Немецкая колонна встала. Танки отошли, занимая у шоссе позиции для обороны. Несколько бронетранспортеров несмело попытались приблизиться к дальнему лесу, но все же остановились, опасаясь засады. Восхищенный Пашкевич смотрел не отрываясь на поле боя, не замечая, как он от избытка чувств стиснул пальцами мой локоть.

– Я всегда верил в нашу победу, всегда! – заверял он нас. – Наша техника самая лучшая, наши бойцы самые смелые и умелые на всем свете. Никогда никто нас не победит!

– Согласен, – ответил я, – но сейчас нам лучше убраться отсюда. Вдруг немцы зачем-то в этот лес пожалуют.

– Уходить? – удивился музыкант. – Но почему? Там же наши, там наши танки! Там свои!

– Танки уже ушли, – терпеливо стал объяснять Сосновский. – Этот бой – результат танкового рейда по немецким тылам. Он нужен для получения сведений о противнике и нанесения ему урона при первой же возможности. Они ушли назад, к нашим. Нам их не догнать.

И снова мы шли по лесу, озираясь по сторонам и прислушиваясь к лесным звукам. Я снова шел первым, и сразу присел на одно колено, и приготовился стрелять, как только в прогал между деревьями увидел колесо телеги. Мои спутники остановились и тоже скрылись за деревьями. Сосновский подобрался ко мне, и я указал ему на телегу.
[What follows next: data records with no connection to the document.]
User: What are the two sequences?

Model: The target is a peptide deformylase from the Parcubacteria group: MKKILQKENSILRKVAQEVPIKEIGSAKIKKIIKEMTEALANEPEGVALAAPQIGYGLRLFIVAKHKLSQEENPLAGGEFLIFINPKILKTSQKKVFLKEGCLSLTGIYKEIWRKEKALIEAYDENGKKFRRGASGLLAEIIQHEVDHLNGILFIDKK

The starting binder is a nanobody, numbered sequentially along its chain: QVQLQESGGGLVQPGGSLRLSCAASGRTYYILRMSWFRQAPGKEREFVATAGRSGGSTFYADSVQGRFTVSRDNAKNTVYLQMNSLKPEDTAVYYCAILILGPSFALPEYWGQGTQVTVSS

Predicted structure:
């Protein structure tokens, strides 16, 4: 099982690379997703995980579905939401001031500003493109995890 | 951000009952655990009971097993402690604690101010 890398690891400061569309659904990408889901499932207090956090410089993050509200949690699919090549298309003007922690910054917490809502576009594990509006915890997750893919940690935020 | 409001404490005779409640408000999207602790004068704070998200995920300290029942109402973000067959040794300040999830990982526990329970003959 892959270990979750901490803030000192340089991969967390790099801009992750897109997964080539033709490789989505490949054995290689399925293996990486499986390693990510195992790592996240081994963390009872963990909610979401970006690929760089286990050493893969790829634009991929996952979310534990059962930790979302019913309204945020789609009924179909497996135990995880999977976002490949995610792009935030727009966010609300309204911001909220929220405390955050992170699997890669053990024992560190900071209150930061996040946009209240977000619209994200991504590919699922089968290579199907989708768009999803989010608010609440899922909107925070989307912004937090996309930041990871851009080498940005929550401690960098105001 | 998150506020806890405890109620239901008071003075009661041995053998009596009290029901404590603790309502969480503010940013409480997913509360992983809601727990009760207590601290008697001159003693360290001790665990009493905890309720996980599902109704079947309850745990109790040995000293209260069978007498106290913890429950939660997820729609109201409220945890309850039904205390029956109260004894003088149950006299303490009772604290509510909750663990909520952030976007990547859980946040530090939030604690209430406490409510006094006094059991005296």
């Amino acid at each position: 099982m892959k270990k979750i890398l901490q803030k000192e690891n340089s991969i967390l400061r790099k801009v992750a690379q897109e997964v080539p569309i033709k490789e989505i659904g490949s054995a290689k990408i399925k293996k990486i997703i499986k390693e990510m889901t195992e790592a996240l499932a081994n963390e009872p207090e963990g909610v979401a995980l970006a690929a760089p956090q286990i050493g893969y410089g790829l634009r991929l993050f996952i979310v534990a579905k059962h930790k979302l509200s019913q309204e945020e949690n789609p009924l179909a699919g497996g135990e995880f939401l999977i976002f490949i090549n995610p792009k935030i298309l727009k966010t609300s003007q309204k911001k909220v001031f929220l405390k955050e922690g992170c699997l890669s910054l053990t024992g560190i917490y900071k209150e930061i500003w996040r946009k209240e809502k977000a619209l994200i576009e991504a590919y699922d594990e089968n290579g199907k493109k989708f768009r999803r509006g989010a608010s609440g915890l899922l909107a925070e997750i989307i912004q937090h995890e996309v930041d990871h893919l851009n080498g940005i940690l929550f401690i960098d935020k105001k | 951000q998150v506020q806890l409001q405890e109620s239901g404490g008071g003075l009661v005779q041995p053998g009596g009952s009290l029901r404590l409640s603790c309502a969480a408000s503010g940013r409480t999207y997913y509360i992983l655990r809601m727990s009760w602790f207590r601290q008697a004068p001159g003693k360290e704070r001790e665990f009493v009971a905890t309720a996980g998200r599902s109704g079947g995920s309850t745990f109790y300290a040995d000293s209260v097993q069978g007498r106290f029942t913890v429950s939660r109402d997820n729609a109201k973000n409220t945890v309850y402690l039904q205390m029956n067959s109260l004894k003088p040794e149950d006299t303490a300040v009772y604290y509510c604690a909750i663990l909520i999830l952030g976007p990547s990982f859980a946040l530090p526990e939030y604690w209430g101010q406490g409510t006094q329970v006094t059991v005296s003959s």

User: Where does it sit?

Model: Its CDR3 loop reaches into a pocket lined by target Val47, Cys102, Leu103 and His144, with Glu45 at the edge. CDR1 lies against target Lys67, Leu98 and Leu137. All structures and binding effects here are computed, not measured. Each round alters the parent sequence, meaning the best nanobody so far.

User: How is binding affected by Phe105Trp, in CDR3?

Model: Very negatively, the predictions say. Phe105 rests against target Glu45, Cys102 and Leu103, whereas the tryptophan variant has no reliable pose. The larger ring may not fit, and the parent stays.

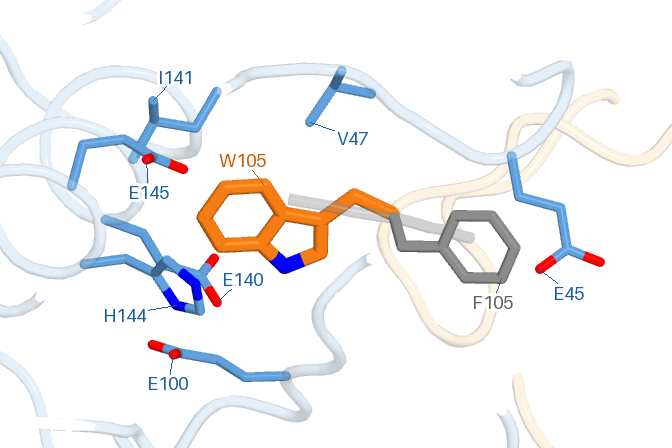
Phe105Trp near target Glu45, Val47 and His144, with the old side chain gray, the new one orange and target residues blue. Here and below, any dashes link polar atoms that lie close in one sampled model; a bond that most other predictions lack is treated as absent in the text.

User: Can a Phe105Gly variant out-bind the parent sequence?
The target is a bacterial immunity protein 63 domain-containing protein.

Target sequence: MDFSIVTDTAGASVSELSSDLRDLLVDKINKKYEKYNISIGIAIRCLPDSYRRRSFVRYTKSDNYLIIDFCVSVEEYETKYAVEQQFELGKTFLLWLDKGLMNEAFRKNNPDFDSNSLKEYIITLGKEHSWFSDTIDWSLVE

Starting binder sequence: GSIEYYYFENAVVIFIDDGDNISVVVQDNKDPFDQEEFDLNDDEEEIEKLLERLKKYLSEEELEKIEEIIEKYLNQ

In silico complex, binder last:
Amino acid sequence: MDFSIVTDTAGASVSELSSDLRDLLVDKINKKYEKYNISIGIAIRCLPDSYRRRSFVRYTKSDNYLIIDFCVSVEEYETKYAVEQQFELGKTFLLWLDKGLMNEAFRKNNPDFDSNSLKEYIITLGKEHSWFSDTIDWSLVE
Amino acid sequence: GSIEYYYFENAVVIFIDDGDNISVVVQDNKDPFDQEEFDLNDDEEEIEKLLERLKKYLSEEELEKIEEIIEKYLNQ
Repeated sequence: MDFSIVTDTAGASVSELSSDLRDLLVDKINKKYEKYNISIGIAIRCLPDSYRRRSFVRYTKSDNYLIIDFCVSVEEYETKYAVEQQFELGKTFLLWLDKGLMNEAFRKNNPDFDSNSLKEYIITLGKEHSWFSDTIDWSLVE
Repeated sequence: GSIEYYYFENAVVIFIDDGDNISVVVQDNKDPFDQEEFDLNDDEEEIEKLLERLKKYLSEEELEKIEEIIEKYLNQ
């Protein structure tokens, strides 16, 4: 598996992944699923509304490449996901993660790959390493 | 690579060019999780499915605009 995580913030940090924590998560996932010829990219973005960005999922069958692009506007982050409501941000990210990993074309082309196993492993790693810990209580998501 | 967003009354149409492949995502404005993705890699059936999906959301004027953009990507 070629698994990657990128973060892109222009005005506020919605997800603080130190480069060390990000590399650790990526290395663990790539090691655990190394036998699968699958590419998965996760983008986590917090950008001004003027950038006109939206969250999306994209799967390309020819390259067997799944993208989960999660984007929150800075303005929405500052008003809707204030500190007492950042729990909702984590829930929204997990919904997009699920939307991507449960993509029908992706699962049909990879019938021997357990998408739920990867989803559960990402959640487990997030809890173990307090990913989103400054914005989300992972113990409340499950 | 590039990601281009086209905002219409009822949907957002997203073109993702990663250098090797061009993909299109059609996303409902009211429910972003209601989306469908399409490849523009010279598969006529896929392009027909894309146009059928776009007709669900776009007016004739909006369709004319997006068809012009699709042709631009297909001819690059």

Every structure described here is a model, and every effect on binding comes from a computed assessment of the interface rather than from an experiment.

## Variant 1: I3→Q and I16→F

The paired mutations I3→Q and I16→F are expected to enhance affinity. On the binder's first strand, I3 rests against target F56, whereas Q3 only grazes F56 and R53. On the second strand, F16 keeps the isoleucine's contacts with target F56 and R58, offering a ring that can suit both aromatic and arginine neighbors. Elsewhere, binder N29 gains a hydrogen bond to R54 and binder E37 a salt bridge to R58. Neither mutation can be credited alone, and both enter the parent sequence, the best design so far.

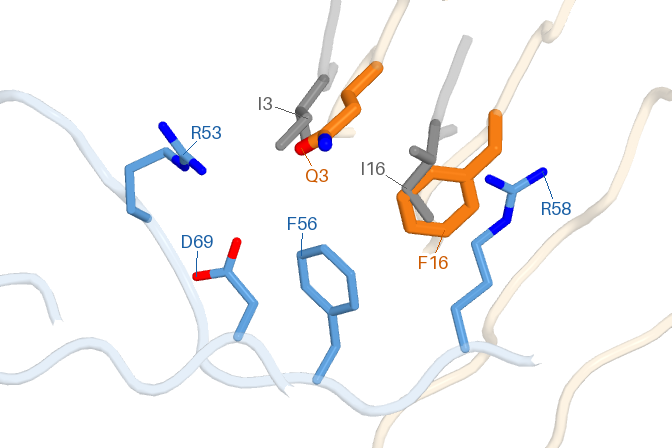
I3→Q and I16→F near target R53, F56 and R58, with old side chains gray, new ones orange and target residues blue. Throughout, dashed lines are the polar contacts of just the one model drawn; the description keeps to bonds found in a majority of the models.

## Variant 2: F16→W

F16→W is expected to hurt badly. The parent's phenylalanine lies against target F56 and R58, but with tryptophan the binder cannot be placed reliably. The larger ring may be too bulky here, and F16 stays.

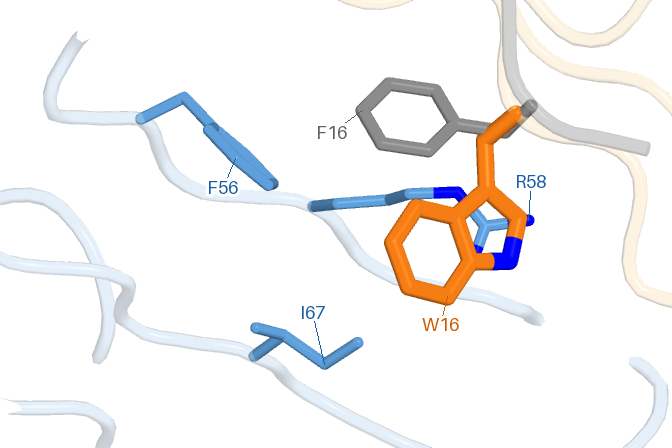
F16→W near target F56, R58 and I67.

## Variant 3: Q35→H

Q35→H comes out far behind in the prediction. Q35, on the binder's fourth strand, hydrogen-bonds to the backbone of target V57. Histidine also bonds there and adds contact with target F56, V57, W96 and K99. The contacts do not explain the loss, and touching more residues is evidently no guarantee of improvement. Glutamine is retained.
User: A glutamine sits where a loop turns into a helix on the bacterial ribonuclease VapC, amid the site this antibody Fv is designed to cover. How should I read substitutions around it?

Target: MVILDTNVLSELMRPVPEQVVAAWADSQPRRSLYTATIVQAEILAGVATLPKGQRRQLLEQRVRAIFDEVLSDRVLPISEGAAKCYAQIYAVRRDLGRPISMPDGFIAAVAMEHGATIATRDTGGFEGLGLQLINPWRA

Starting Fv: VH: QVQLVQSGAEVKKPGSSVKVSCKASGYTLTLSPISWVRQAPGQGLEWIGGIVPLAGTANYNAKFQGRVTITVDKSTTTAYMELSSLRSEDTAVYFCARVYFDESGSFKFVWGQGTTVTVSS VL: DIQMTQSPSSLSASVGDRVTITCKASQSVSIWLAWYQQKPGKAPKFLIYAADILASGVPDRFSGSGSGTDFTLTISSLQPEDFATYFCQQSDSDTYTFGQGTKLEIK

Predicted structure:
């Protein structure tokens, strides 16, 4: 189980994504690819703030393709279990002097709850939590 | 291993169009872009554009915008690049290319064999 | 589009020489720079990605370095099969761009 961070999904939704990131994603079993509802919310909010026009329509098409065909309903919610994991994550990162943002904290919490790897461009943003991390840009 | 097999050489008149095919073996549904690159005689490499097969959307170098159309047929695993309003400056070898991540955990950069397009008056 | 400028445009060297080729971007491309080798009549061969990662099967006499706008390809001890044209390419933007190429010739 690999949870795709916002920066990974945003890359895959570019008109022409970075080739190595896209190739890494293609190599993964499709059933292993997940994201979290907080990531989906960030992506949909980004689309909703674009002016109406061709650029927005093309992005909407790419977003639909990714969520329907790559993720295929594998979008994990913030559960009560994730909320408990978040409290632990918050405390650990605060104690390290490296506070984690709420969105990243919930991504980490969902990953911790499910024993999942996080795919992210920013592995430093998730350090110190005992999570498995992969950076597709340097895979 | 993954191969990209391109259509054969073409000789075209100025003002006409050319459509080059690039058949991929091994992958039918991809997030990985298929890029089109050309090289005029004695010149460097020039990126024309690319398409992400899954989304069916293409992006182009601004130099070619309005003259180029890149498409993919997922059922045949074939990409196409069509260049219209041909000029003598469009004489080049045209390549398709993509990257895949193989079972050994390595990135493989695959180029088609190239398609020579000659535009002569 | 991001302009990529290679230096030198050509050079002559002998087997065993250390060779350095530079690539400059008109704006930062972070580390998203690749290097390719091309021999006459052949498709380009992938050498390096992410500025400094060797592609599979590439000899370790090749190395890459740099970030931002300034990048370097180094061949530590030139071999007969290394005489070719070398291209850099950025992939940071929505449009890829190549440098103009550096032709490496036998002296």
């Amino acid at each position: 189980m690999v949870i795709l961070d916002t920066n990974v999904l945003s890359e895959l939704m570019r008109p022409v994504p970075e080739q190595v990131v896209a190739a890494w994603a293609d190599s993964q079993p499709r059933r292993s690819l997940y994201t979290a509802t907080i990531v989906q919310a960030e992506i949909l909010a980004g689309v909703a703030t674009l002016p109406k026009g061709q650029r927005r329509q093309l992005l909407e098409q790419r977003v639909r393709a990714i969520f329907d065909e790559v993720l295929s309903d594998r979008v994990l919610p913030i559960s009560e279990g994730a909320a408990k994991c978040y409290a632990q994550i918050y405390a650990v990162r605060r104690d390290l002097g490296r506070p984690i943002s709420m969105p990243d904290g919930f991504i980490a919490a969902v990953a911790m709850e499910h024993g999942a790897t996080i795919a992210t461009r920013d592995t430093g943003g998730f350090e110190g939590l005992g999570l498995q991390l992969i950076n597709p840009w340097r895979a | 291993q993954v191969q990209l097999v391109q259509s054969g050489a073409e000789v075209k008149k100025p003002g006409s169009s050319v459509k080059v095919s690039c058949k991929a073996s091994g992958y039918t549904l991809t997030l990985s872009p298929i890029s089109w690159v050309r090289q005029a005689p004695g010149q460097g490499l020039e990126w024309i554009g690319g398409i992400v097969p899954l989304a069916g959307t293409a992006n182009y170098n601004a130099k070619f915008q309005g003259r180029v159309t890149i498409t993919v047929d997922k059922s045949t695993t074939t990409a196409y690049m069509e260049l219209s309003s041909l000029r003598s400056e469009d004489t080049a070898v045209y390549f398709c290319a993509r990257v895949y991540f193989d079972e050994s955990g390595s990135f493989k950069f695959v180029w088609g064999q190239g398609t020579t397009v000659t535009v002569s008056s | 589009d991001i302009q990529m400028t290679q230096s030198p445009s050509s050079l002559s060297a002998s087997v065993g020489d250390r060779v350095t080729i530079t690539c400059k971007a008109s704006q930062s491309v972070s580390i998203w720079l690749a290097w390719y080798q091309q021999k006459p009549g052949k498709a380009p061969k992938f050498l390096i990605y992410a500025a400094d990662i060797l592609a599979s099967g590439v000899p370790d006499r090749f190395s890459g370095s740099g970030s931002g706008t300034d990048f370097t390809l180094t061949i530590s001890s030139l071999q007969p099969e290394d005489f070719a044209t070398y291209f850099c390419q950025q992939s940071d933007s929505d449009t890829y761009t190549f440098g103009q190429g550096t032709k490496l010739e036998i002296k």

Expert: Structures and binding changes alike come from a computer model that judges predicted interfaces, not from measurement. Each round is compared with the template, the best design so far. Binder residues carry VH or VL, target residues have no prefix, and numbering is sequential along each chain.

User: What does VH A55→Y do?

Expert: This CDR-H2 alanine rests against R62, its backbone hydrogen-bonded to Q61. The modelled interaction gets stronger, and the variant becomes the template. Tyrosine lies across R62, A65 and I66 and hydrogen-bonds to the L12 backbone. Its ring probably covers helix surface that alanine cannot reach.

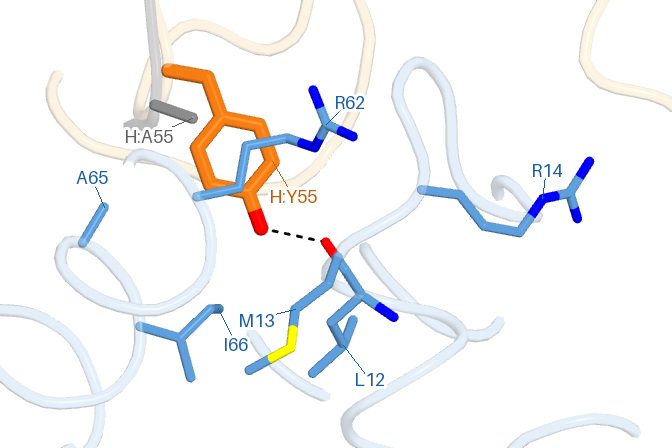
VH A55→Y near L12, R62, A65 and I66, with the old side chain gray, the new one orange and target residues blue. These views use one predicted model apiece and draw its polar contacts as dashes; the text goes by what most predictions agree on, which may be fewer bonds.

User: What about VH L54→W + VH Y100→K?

Он кивнул, шепотом приказал Пашкевичу не шевелиться и даже не дышать.

– Если немцы и их немного, то это шанс разжиться провизией, – тихо сказал он. – Да и оружием тоже. Только надо действовать тихо, без стрельбы.

– Мне кажется, что телега брошена кем-то, – ответил я. – Распряжена. Людей не слышно и не видно. Костер никто не жжет. Пошли посмотрим, а там уж будем действовать по обстоятельствам!

Мы осторожно двинулись в сторону телеги в глубине леса и быстро нашли ее след на траве. Значит, она здесь была совсем недавно. Не больше суток. Сосновский шел метрах в двадцати левее меня. Я старался не выпускать из поля зрения и телегу, и Михаила. Но когда я добрался до края небольшой поляны, то увидел, как Сосновский выпрямился, стоя за деревом, и заулыбался. На корточках я добрался до густого кустарника, чуть раздвинул его ветки и теперь увидел, что на поваленном стволе дерева сидит девушка. Телега стояла на краю поляны. И рядом с телегой лежала лошадь. Мертвая, как я сразу понял. Ее не распрягли, а просто обрезали постромки. И никого, кроме этой девушки, тут не было, не было костра, не готовилась пища, никто не рубил дрова для костра. Тишина и только девушка, одинокая и убитая горем.

Появиться сейчас перед ней в немецком мундире было бы глупо. Я решительно снял немецкий китель, бросил его под куст и, повесив винтовку на плечо, вышел в одной нательной рубахе на поляну. Я успел заметить, что Сосновский угадал мои мысли и тоже снимает китель немецкого офицера.